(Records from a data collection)
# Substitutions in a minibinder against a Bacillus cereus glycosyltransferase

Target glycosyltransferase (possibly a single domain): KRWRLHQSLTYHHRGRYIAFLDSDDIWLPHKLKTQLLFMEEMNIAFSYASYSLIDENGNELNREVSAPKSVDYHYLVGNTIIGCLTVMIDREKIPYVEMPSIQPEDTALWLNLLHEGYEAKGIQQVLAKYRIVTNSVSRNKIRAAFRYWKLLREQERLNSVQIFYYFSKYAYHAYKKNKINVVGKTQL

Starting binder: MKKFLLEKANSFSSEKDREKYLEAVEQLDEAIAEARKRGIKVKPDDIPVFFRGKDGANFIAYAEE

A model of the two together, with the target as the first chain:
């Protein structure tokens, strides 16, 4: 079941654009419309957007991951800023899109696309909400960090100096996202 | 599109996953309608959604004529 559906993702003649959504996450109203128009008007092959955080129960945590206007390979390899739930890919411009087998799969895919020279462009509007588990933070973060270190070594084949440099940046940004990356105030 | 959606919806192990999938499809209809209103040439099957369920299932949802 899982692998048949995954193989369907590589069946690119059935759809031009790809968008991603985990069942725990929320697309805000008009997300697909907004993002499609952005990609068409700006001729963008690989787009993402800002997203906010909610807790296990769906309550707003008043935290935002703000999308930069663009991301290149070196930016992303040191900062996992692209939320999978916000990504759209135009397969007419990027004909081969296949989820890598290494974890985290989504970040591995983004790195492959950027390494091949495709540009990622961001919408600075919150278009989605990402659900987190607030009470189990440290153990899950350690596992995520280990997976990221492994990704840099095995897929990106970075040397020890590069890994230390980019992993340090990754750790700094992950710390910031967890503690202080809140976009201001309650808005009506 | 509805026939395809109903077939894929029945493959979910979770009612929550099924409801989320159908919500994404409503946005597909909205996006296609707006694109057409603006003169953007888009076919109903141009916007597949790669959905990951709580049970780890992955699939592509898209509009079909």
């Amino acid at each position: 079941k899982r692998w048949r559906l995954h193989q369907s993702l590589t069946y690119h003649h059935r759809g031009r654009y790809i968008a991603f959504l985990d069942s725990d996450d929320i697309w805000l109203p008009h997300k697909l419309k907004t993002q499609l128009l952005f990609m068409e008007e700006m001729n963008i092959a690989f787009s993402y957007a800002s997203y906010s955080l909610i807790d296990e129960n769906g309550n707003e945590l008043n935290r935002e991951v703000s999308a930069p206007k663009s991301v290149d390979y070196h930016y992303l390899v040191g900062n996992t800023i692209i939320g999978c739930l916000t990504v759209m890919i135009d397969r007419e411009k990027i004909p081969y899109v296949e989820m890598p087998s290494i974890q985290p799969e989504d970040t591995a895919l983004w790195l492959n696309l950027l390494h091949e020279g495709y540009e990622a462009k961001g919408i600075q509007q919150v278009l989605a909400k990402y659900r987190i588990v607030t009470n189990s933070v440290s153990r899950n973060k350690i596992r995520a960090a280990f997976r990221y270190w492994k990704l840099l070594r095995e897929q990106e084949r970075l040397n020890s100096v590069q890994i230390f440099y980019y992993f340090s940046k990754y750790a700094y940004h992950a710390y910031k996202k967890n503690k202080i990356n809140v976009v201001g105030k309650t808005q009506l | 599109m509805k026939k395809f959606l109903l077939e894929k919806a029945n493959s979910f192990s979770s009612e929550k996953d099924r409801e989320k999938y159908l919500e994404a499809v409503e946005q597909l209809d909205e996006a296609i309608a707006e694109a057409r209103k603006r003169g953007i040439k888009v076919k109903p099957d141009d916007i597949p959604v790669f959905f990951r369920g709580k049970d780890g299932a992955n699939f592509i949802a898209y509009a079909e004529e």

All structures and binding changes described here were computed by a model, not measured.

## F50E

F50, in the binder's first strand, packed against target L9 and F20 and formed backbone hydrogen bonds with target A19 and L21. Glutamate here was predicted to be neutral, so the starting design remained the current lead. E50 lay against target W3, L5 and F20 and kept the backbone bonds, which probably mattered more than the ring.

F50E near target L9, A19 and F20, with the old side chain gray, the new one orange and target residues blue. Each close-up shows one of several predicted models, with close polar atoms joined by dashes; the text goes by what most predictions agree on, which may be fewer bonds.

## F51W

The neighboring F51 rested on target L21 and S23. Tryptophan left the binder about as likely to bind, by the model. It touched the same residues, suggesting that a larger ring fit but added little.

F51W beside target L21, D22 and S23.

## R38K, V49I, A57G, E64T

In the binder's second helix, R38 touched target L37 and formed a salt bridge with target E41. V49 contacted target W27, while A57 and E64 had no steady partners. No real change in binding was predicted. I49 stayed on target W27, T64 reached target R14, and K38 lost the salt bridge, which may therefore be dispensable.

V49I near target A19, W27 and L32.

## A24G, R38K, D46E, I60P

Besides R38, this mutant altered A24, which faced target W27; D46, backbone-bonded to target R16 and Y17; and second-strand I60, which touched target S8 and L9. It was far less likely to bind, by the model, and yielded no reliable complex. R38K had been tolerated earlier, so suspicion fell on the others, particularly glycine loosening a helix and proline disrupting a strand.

**About this exercise**. When copying the data above, keep every line exactly as written.

**Your response**.
# Substitutions in a minibinder against a Bacillus cereus glycosyltransferase

Target glycosyltransferase (possibly a single domain): KRWRLHQSLTYHHRGRYIAFLDSDDIWLPHKLKTQLLFMEEMNIAFSYASYSLIDENGNELNREVSAPKSVDYHYLVGNTIIGCLTVMIDREKIPYVEMPSIQPEDTALWLNLLHEGYEAKGIQQVLAKYRIVTNSVSRNKIRAAFRYWKLLREQERLNSVQIFYYFSKYAYHAYKKNKINVVGKTQL

Starting binder: MKKFLLEKANSFSSEKDREKYLEAVEQLDEAIAEARKRGIKVKPDDIPVFFRGKDGANFIAYAEE

A model of the two together, with the target as the first chain:
């Protein structure tokens, strides 16, 4: 079941654009419309957007991951800023899109696309909400960090100096996202 | 599109996953309608959604004529 559906993702003649959504996450109203128009008007092959955080129960945590206007390979390899739930890919411009087998799969895919020279462009509007588990933070973060270190070594084949440099940046940004990356105030 | 959606919806192990999938499809209809209103040439099957369920299932949802 899982692998048949995954193989369907590589069946690119059935759809031009790809968008991603985990069942725990929320697309805000008009997300697909907004993002499609952005990609068409700006001729963008690989787009993402800002997203906010909610807790296990769906309550707003008043935290935002703000999308930069663009991301290149070196930016992303040191900062996992692209939320999978916000990504759209135009397969007419990027004909081969296949989820890598290494974890985290989504970040591995983004790195492959950027390494091949495709540009990622961001919408600075919150278009989605990402659900987190607030009470189990440290153990899950350690596992995520280990997976990221492994990704840099095995897929990106970075040397020890590069890994230390980019992993340090990754750790700094992950710390910031967890503690202080809140976009201001309650808005009506 | 509805026939395809109903077939894929029945493959979910979770009612929550099924409801989320159908919500994404409503946005597909909205996006296609707006694109057409603006003169953007888009076919109903141009916007597949790669959905990951709580049970780890992955699939592509898209509009079909």
């Amino acid at each position: 079941k899982r692998w048949r559906l995954h193989q369907s993702l590589t069946y690119h003649h059935r759809g031009r654009y790809i968008a991603f959504l985990d069942s725990d996450d929320i697309w805000l109203p008009h997300k697909l419309k907004t993002q499609l128009l952005f990609m068409e008007e700006m001729n963008i092959a690989f787009s993402y957007a800002s997203y906010s955080l909610i807790d296990e129960n769906g309550n707003e945590l008043n935290r935002e991951v703000s999308a930069p206007k663009s991301v290149d390979y070196h930016y992303l390899v040191g900062n996992t800023i692209i939320g999978c739930l916000t990504v759209m890919i135009d397969r007419e411009k990027i004909p081969y899109v296949e989820m890598p087998s290494i974890q985290p799969e989504d970040t591995a895919l983004w790195l492959n696309l950027l390494h091949e020279g495709y540009e990622a462009k961001g919408i600075q509007q919150v278009l989605a909400k990402y659900r987190i588990v607030t009470n189990s933070v440290s153990r899950n973060k350690i596992r995520a960090a280990f997976r990221y270190w492994k990704l840099l070594r095995e897929q990106e084949r970075l040397n020890s100096v590069q890994i230390f440099y980019y992993f340090s940046k990754y750790a700094y940004h992950a710390y910031k996202k967890n503690k202080i990356n809140v976009v201001g105030k309650t808005q009506l | 599109m509805k026939k395809f959606l109903l077939e894929k919806a029945n493959s979910f192990s979770s009612e929550k996953d099924r409801e989320k999938y159908l919500e994404a499809v409503e946005q597909l209809d909205e996006a296609i309608a707006e694109a057409r209103k603006r003169g953007i040439k888009v076919k109903p099957d141009d916007i597949p959604v790669f959905f990951r369920g709580k049970d780890g299932a992955n699939f592509i949802a898209y509009a079909e004529e």

All structures and binding changes described here were computed by a model, not measured.

## F50E

F50, in the binder's first strand, packed against target L9 and F20 and formed backbone hydrogen bonds with target A19 and L21. Glutamate here was predicted to be neutral, so the starting design remained the current lead. E50 lay against target W3, L5 and F20 and kept the backbone bonds, which probably mattered more than the ring.

F50E near target L9, A19 and F20, with the old side chain gray, the new one orange and target residues blue. Each close-up shows one of several predicted models, with close polar atoms joined by dashes; the text goes by what most predictions agree on, which may be fewer bonds.

## F51W

The neighboring F51 rested on target L21 and S23. Tryptophan left the binder about as likely to bind, by the model. It touched the same residues, suggesting that a larger ring fit but added little.

F51W beside target L21, D22 and S23.

## R38K, V49I, A57G, E64T

In the binder's second helix, R38 touched target L37 and formed a salt bridge with target E41. V49 contacted target W27, while A57 and E64 had no steady partners. No real change in binding was predicted. I49 stayed on target W27, T64 reached target R14, and K38 lost the salt bridge, which may therefore be dispensable.

V49I near target A19, W27 and L32.

## A24G, R38K, D46E, I60P

Besides R38, this mutant altered A24, which faced target W27; D46, backbone-bonded to target R16 and Y17; and second-strand I60, which touched target S8 and L9. It was far less likely to bind, by the model, and yielded no reliable complex. R38K had been tolerated earlier, so suspicion fell on the others, particularly glycine loosening a helix and proline disrupting a strand.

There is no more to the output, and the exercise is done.